Sam Floyd as Thorax Mansion in Utopiate
However Rebus Theatre is not in the business of false panaceas. The company’s cast and crew  live in the real world, a world of challenges and difference. Theirs is the art of connectivity, reaching out to an audience and opening their eyes and hearts to alternative possibilities. Thorax’s Paradise offers a flawed solution to pain relief and Rebus Theatre’s Utopiate extrapolates a universal truth within the quest for perfection . And so, like every good story there is a moral that rings true – to overcome pain and suffering it is necessary to embrace change. This is Rebus Theatre’s raison d’etre to effect change through the empowerment  of theatre. Utopiate  is not theatre of sophistication. It is simple, but not simplistic, honest but not condescending and instructive though not didactic. The performances, assisted by the projection of the text and the presence of an Auslan interpreter are aurally enhanced by Marléné Claudine Radice’s evocative sound design, Stephen Rose’s lighting and Fi Hopkins’ and Leah Ridley’s costume designs.

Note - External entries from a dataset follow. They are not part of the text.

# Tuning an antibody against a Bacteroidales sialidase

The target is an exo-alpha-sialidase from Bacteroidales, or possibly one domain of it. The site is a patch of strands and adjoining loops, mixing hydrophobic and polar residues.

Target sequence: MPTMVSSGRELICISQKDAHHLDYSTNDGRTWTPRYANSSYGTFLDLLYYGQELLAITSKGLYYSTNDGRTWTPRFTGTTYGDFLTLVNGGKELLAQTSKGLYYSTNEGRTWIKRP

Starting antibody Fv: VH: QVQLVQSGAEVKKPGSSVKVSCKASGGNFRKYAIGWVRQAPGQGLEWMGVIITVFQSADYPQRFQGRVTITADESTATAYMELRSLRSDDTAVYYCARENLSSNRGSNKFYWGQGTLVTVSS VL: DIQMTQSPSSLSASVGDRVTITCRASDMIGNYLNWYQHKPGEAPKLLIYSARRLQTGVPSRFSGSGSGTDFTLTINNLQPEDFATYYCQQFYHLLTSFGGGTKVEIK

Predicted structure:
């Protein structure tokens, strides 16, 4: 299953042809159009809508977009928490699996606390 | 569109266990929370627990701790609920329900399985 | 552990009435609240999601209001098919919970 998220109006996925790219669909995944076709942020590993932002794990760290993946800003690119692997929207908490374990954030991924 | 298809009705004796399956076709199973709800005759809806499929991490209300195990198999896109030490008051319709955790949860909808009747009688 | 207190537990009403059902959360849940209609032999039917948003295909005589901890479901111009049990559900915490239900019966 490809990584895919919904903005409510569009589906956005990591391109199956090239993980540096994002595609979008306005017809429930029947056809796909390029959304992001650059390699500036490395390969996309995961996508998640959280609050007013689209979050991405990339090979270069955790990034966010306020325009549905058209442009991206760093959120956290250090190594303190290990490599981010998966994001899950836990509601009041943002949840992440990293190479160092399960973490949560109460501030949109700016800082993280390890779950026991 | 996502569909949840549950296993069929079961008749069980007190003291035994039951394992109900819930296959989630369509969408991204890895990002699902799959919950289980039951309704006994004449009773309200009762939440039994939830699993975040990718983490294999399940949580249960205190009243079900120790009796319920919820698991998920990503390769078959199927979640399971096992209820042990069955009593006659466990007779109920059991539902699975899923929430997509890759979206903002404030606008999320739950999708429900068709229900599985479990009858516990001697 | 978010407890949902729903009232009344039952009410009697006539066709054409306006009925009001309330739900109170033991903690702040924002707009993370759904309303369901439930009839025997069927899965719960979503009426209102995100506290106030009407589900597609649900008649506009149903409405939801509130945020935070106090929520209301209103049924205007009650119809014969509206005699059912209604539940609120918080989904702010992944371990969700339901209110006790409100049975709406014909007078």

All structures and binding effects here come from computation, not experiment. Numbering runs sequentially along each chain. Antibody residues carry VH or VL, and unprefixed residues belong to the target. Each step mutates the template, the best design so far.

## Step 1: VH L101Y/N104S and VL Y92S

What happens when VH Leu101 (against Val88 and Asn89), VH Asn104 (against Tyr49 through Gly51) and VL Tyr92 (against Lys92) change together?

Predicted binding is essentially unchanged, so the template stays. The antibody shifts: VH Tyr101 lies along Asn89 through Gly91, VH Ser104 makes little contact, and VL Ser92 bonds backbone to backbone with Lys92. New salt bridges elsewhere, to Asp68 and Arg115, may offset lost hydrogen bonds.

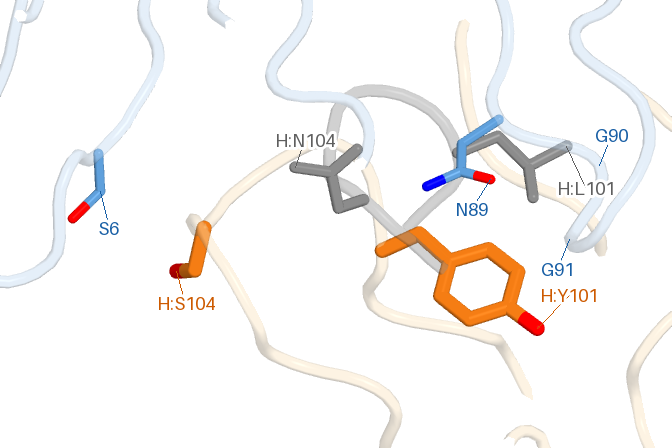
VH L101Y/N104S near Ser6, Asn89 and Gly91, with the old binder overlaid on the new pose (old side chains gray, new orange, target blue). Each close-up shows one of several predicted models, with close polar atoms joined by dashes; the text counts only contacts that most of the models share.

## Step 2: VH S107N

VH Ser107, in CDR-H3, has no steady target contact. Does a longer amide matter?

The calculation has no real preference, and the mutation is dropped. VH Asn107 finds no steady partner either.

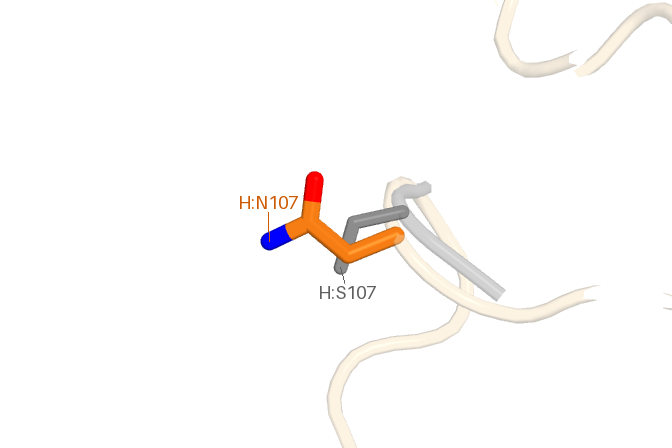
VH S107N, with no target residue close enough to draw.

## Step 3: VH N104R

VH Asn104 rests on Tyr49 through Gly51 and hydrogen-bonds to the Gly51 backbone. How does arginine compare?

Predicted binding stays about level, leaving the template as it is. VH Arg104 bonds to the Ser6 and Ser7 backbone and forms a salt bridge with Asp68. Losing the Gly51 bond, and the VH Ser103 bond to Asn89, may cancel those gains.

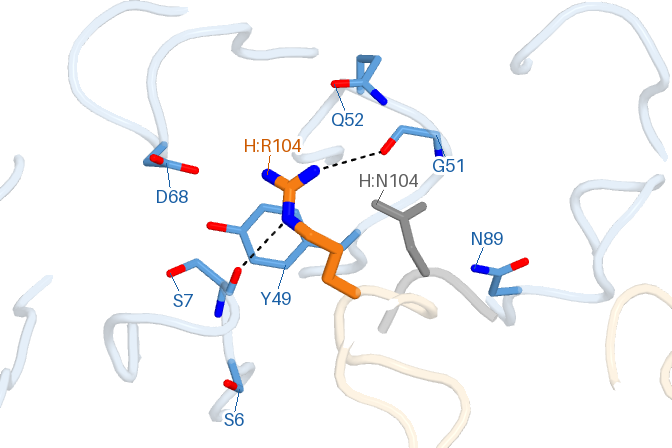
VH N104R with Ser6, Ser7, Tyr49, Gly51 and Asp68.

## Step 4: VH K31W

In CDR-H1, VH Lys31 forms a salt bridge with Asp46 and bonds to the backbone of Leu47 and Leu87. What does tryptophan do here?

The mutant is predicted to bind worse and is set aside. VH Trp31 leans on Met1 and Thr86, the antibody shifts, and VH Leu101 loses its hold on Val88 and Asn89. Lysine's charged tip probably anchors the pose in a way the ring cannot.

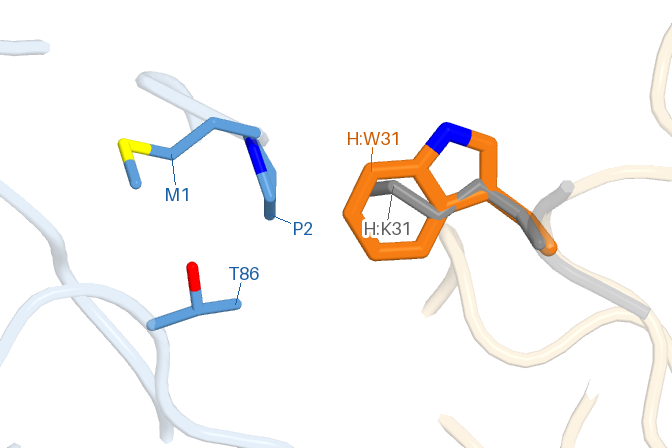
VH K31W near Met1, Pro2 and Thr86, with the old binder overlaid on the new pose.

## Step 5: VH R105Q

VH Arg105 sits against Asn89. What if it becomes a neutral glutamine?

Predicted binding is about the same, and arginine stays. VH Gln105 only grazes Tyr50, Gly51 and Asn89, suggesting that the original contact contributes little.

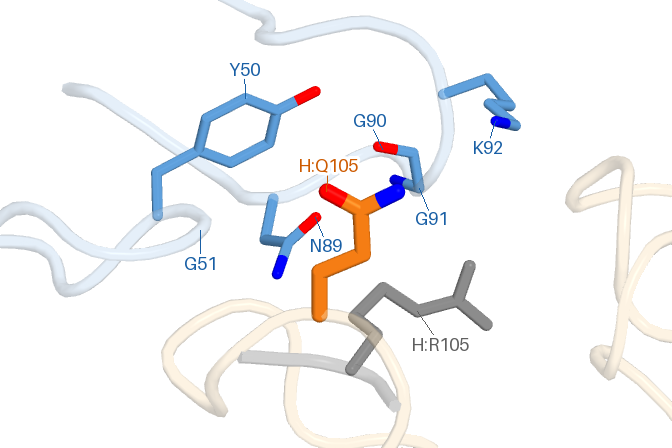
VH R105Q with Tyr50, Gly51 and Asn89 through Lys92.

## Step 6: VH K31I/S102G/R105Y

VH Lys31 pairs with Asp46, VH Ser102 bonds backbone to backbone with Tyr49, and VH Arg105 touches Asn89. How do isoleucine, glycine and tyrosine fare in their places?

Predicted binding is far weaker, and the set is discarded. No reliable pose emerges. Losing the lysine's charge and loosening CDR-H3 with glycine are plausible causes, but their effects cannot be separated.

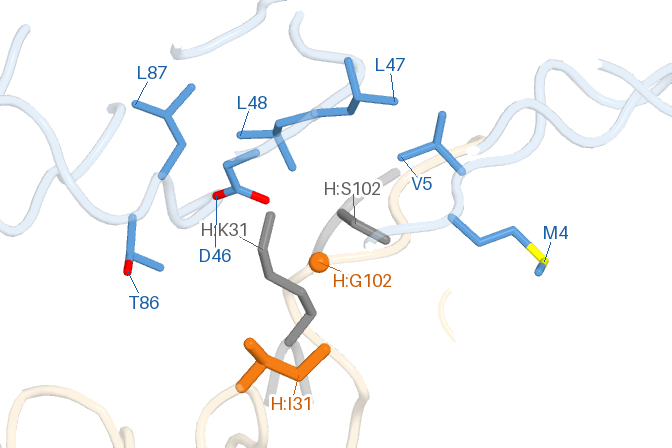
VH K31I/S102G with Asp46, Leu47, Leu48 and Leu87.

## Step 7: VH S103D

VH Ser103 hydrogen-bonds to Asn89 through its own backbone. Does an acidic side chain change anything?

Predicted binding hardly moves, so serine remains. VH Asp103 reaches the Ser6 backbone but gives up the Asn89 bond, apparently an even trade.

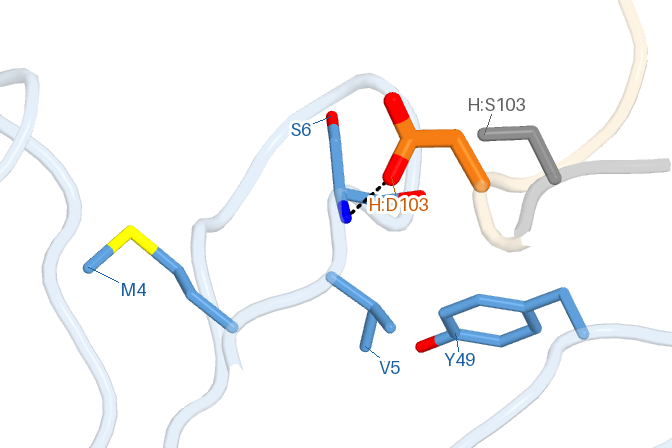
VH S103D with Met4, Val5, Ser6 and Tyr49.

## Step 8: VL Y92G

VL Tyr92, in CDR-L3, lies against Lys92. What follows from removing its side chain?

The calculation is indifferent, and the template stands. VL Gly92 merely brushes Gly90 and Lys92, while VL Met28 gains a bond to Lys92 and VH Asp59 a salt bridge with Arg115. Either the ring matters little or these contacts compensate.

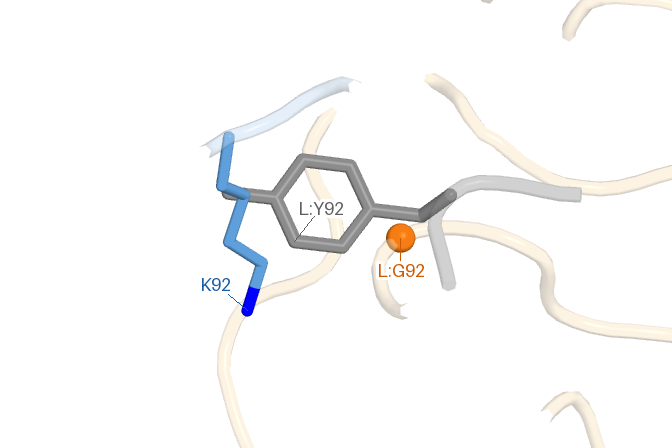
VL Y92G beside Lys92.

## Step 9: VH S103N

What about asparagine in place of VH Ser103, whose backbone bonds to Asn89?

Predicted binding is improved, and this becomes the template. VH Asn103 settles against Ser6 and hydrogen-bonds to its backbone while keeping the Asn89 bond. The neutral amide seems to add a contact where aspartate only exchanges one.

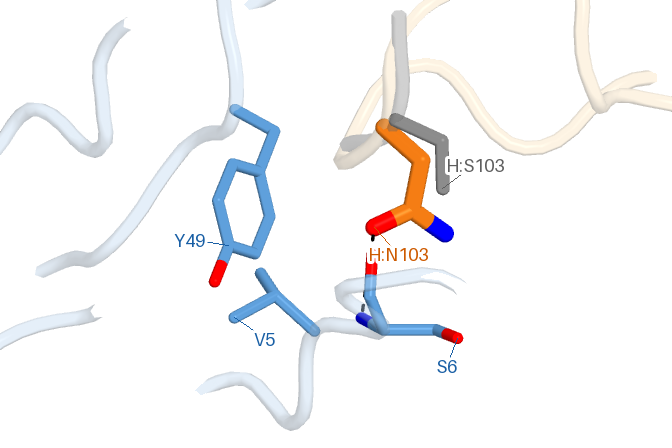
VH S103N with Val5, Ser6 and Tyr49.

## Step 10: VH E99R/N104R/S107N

If you have never seen a Rebus Theatre production and of course if you have then Utopiate is must see theatre, not because this hour long satire will satisfy conventional  expectation but because it alters one’s perception of our world and how we  confront life’s challenges and experience. Utopiate is comical and serious, heart-warming and entertaining. And a show of which Rebus Theatre can be truly proud.